En ese escenario ha adquirido protagonismo Carlos Suárez, considerado uno de los principales estrategas políticos del presidente electo y uno de los encargados de las conversaciones con las diferentes bancadas del Congreso. Su nombre ha sido mencionado de manera reiterada por el uribismo como una de las figuras que más ha influido en la construcción de la estrategia parlamentaria del nuevo gobierno.

Uribe ha señalado directamente a Suárez de promover una reorganización del mapa político que reduciría la influencia del Centro Democrático dentro de la nueva administración. Según el expresidente, el asesor estaría impulsando acuerdos con otras colectividades para evitar que el uribismo concentre las principales posiciones de poder en el Congreso.
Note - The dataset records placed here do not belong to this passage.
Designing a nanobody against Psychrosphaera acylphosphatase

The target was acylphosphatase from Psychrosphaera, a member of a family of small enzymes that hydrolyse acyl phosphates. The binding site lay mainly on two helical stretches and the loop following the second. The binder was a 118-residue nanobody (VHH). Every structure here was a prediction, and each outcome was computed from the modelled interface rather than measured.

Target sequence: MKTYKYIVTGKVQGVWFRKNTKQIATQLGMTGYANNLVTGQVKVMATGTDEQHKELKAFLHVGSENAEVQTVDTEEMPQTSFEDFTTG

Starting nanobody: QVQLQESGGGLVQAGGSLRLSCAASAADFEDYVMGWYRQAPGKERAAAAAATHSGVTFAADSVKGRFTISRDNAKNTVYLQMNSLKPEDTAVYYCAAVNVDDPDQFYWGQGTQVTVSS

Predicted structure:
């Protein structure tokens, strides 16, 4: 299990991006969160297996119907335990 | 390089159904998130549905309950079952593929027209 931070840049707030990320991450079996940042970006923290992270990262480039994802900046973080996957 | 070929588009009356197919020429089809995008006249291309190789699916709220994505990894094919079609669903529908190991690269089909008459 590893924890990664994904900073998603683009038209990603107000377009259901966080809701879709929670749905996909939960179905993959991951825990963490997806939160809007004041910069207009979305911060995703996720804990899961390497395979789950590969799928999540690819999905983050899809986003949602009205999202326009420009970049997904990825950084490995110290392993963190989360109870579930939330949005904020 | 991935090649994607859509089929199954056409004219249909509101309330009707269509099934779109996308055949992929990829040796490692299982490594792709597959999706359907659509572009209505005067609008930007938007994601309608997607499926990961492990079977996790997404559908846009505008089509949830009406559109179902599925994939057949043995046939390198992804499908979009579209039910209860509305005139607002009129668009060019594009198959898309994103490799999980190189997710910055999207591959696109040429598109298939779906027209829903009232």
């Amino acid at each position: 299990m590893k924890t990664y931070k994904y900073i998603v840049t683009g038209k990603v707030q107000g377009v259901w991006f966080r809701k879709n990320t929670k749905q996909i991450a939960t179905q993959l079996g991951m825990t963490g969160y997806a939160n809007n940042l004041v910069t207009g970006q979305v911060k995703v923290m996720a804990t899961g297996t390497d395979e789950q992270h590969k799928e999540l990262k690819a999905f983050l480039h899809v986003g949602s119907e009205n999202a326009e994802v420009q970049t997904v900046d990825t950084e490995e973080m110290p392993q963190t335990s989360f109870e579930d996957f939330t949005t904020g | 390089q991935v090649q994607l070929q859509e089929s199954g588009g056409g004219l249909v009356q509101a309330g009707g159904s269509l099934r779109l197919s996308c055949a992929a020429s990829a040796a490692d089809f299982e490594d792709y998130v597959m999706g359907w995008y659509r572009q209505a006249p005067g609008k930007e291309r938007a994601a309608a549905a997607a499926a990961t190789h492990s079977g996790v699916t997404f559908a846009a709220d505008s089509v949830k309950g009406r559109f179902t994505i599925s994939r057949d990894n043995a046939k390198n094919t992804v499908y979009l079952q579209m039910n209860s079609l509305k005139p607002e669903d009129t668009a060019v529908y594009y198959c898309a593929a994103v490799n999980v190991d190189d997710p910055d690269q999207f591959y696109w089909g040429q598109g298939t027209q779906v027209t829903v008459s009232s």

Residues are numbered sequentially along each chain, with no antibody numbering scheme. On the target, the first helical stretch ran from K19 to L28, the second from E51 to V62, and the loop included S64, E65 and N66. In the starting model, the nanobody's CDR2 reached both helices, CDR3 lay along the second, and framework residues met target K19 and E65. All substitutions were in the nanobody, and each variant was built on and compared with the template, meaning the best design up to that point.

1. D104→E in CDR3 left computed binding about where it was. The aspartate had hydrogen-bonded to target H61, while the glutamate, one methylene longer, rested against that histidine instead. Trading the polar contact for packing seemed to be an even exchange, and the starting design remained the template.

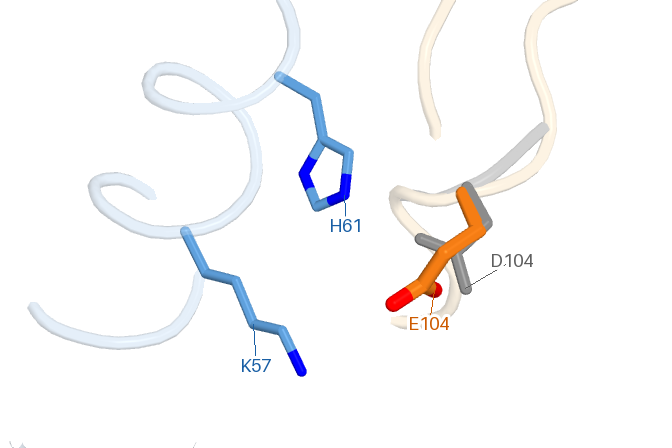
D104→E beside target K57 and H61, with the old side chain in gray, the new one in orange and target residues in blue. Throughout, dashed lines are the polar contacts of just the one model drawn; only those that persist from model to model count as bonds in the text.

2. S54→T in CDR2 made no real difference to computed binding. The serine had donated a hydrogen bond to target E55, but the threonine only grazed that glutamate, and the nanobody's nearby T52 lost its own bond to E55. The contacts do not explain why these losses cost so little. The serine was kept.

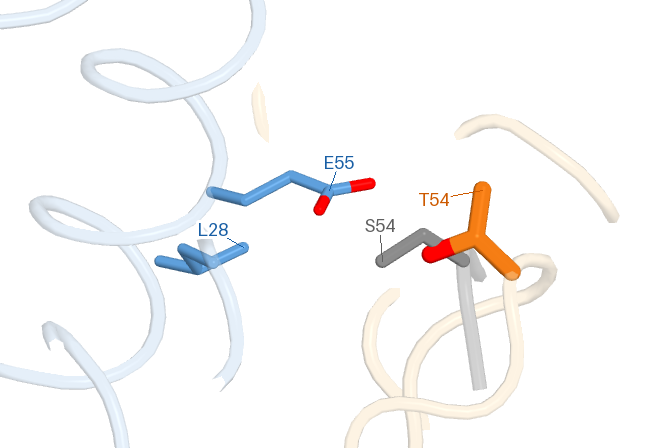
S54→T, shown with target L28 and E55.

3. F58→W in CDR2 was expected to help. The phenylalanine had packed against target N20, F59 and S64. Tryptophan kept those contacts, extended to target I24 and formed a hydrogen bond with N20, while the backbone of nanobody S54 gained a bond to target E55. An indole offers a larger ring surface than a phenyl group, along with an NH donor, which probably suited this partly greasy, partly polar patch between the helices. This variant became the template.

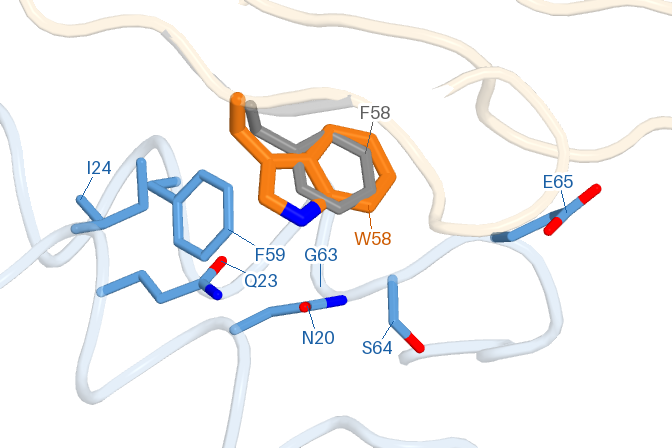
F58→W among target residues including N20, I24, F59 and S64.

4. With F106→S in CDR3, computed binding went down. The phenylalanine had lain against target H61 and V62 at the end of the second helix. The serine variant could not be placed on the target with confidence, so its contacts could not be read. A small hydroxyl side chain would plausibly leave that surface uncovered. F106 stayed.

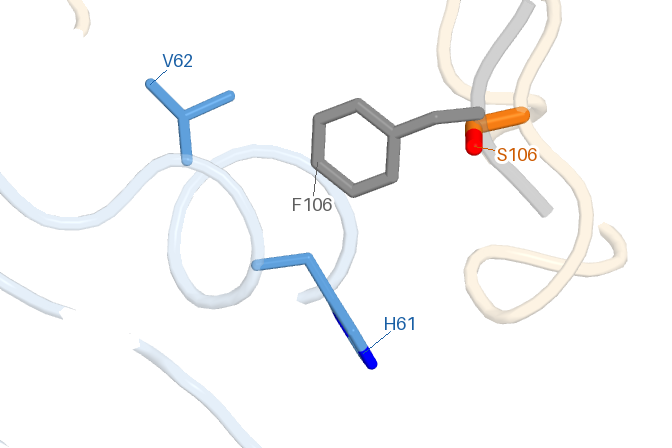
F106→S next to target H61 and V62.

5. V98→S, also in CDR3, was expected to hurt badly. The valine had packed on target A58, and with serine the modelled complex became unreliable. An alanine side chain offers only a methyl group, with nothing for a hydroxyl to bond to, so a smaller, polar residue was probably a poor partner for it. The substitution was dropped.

Las diferencias entre Uribe y Suárez no son nuevas. Incluso durante la campaña presidencial ya existían tensiones sobre el papel que desempeñaba el estratega dentro del movimiento de De la Espriella y sobre la manera en que se estaba estructurando el nuevo proyecto político alrededor de Defensores de la Patria. La disputa por la Presidencia del Senado terminó convirtiéndose en el primer escenario donde esas diferencias se hicieron completamente visibles.

Desde el gobierno electo, en cambio, se insiste en que la elección de Alfredo Deluque responde exclusivamente a criterios de gobernabilidad. Sus voceros sostienen que una coalición construida sobre varios partidos permitirá sacar adelante con mayor facilidad las reformas que impulsará la nueva administración, sin depender únicamente de una bancada específica.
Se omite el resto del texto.